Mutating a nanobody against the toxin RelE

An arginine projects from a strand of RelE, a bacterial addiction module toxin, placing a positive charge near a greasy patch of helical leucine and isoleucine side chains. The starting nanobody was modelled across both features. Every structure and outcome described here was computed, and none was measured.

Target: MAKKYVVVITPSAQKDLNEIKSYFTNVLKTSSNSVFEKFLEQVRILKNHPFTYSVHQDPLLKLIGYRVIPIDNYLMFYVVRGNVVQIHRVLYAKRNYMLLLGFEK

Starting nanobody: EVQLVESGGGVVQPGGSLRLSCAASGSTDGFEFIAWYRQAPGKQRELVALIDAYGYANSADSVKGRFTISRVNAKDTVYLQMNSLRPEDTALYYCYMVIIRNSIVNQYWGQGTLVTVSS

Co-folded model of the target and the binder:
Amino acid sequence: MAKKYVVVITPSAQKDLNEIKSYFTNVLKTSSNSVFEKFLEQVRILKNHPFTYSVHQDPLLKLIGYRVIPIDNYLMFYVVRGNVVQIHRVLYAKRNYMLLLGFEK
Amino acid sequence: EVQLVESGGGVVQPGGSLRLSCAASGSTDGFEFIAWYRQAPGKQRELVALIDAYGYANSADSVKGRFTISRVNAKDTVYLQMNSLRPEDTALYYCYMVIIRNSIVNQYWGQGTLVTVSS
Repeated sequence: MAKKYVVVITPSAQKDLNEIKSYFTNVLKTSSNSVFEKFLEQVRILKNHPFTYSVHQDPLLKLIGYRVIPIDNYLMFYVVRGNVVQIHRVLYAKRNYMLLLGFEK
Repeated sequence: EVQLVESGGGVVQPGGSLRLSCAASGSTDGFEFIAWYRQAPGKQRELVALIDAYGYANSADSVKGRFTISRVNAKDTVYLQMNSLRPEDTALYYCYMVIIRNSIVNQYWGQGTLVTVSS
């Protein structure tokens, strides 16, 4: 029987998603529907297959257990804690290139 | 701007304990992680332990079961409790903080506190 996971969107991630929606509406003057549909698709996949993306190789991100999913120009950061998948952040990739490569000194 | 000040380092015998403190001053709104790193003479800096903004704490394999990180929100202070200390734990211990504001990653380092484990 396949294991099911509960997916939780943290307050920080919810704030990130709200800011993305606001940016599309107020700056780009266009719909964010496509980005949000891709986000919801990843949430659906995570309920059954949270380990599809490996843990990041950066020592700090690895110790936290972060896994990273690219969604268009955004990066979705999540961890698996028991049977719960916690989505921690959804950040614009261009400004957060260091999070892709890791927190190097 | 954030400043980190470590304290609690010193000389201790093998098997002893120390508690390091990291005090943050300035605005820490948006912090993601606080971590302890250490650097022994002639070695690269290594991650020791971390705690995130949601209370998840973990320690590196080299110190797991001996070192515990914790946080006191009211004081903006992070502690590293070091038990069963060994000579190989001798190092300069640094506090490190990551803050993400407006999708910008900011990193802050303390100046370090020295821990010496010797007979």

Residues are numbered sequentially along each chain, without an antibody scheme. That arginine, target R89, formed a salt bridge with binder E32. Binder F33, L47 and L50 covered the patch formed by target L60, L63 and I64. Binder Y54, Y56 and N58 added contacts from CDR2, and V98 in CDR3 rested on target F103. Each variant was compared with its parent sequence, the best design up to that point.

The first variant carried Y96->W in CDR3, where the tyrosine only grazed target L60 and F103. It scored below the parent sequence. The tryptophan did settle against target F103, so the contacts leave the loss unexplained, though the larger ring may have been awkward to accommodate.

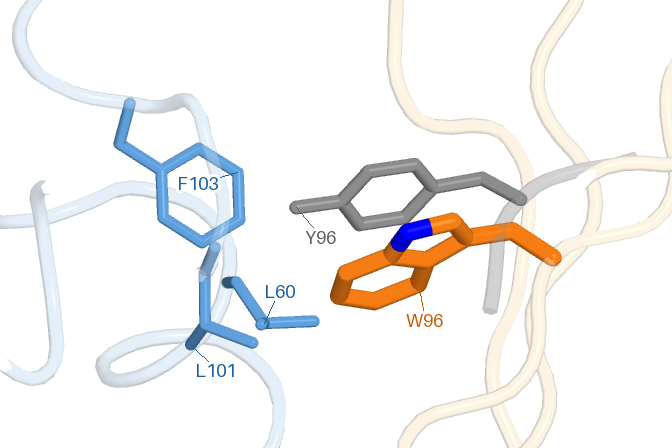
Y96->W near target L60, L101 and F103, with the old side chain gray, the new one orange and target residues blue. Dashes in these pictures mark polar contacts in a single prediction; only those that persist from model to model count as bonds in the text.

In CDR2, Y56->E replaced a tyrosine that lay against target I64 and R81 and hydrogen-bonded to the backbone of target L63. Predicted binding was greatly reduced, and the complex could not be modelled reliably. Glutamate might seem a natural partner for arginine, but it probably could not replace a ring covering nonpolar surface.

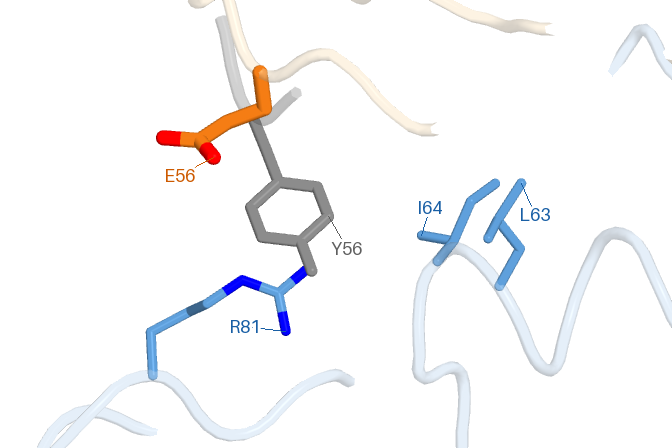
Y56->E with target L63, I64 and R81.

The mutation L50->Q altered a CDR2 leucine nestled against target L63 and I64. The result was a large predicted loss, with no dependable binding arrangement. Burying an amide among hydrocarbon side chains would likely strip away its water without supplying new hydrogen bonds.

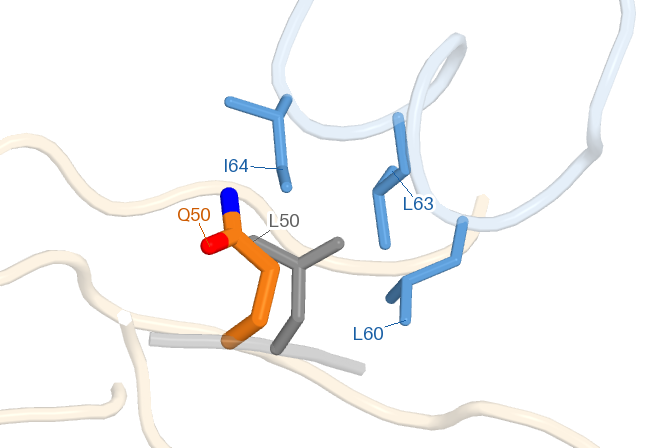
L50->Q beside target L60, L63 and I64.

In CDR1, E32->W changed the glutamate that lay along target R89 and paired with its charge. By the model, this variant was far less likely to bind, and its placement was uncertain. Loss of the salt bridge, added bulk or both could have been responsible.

- _Exercise description_:
The lines to copy are those in the records above containing the word "only".

- _Written answer_:
The first variant carried Y96->W in CDR3, where the tyrosine only grazed target L60 and F103. It scored below the parent sequence. The tryptophan did settle against target F103, so the contacts leave the loss unexplained, though the larger ring may have been awkward to accommodate.
Y96->W near target L60, L101 and F103, with the old side chain gray, the new one orange and target residues blue. Dashes in these pictures mark polar contacts in a single prediction; only those that persist from model to model count as bonds in the text.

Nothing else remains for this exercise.